- Task to complete
Where the records below show a line containing "Heavy-chain F52I and", start copying; end with the line containing "# Fitting a", and copy it too.

Extracted data entries:

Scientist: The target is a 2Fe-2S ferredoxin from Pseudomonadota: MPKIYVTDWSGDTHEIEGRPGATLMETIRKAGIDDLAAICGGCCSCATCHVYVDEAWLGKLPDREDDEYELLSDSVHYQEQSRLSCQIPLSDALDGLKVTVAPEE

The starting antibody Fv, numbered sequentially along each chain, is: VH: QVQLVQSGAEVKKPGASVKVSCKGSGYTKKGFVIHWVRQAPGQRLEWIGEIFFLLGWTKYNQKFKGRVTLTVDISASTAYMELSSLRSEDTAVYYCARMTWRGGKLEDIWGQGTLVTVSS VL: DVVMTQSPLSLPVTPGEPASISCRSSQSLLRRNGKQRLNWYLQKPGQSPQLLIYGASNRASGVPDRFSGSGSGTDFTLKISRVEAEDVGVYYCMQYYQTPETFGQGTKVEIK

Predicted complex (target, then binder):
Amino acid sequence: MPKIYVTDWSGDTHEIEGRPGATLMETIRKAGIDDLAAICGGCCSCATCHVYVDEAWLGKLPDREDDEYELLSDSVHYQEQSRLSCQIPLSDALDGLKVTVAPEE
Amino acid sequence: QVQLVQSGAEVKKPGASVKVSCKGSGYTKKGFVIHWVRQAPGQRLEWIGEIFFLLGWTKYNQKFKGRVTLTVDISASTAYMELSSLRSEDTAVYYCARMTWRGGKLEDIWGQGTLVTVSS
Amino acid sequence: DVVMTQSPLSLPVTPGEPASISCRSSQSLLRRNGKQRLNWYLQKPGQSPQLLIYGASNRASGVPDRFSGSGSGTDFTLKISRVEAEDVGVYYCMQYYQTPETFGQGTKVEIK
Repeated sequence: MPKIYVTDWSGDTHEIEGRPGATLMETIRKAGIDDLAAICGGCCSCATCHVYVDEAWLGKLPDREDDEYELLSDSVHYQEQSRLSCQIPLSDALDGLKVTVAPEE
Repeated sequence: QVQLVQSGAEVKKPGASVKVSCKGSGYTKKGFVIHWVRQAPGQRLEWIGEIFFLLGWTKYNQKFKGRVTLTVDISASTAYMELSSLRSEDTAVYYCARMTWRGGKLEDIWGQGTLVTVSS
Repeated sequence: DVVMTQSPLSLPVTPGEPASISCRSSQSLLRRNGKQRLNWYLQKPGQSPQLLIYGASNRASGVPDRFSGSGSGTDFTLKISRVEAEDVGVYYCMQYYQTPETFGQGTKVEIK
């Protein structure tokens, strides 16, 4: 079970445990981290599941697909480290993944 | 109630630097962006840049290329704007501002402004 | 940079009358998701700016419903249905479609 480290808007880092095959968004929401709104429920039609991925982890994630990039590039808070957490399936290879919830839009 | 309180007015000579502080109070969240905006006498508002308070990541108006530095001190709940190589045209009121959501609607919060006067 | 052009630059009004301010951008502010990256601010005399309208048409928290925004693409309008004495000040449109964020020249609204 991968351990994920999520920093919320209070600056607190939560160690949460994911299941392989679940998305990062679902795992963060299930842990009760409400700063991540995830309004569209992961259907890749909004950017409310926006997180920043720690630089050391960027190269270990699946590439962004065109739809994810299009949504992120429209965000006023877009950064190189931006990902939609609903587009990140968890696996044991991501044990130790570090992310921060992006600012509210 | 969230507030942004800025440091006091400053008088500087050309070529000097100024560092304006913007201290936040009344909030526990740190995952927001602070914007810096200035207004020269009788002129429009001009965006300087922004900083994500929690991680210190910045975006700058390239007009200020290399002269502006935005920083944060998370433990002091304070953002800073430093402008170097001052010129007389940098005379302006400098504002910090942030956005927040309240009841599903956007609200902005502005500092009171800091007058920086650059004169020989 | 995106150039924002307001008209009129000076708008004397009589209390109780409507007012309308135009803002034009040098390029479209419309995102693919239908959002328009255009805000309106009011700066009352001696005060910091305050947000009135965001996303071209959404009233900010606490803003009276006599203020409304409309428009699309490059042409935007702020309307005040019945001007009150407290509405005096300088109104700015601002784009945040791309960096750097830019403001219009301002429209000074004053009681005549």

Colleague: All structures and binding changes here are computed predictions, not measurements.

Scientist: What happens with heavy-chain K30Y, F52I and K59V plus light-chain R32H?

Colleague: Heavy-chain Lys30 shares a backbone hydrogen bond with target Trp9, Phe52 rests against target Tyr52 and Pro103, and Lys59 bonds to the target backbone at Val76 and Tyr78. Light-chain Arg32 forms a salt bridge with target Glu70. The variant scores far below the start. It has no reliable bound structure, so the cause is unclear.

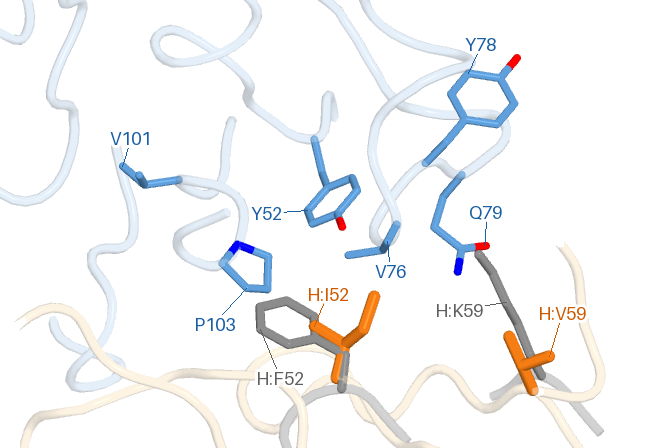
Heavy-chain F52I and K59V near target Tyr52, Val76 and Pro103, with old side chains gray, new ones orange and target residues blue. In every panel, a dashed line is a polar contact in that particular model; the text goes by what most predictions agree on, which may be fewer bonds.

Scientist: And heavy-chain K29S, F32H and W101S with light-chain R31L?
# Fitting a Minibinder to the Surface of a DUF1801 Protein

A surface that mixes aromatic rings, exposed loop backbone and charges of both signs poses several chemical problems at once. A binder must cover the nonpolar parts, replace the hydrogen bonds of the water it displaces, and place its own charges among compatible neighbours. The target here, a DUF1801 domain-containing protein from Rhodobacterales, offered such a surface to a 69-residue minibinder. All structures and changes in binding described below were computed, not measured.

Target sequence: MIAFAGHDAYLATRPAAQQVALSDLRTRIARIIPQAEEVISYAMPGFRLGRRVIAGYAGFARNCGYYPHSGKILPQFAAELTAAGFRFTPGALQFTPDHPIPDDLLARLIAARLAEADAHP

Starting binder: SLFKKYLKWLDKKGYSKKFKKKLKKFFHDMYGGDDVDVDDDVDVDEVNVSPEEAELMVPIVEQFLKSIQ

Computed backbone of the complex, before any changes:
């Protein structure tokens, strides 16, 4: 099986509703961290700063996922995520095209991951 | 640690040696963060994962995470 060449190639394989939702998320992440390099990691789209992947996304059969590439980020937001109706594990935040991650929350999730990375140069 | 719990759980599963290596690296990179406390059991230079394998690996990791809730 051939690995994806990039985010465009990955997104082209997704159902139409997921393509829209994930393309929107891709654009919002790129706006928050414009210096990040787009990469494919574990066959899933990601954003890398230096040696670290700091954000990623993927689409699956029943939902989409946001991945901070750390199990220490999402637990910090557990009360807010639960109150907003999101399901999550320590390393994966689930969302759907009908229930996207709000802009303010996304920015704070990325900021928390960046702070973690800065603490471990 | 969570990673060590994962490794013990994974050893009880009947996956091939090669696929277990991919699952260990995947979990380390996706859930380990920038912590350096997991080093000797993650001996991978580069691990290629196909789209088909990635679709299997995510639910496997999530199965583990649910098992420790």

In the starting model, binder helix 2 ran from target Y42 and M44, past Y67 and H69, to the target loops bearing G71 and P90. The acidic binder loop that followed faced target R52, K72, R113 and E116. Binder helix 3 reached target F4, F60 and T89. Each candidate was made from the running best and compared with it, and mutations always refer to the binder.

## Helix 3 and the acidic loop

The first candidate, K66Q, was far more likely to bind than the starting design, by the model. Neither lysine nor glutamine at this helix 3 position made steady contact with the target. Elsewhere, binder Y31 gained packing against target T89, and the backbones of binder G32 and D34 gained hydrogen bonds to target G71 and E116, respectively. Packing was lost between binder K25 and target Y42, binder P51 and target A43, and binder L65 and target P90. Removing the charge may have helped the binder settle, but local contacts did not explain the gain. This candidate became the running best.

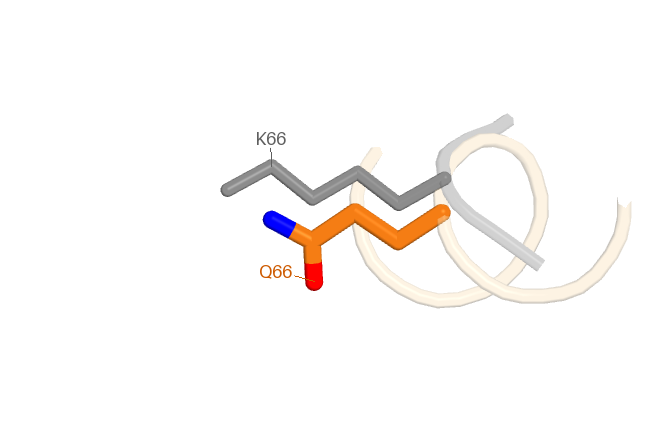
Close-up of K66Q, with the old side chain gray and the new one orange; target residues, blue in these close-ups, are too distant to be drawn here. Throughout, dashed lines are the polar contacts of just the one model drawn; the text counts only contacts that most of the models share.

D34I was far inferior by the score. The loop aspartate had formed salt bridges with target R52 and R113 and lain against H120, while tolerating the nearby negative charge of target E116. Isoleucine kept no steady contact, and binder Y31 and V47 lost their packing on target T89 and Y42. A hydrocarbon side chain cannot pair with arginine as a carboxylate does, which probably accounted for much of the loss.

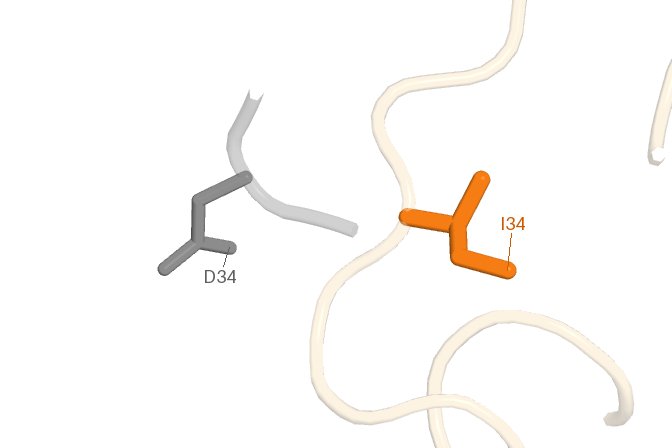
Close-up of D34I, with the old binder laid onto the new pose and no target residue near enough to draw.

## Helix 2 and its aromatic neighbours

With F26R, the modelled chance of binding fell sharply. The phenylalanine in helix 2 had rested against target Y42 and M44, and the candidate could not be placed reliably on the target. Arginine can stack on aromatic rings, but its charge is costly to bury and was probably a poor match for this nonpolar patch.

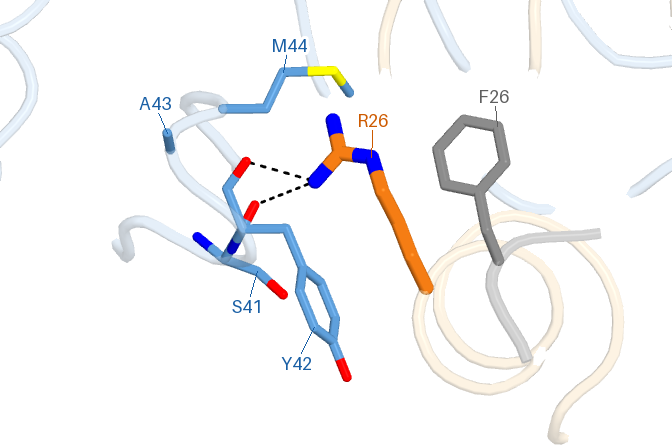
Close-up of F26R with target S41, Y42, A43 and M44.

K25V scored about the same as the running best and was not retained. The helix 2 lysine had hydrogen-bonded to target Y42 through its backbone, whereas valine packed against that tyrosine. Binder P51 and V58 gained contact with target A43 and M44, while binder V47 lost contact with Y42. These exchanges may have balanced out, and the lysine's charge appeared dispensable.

- Response to the exercise
Heavy-chain F52I and K59V near target Tyr52, Val76 and Pro103, with old side chains gray, new ones orange and target residues blue. In every panel, a dashed line is a polar contact in that particular model; the text goes by what most predictions agree on, which may be fewer bonds.

Scientist: And heavy-chain K29S, F32H and W101S with light-chain R31L?
# Fitting a Minibinder to the Surface of a DUF1801 Protein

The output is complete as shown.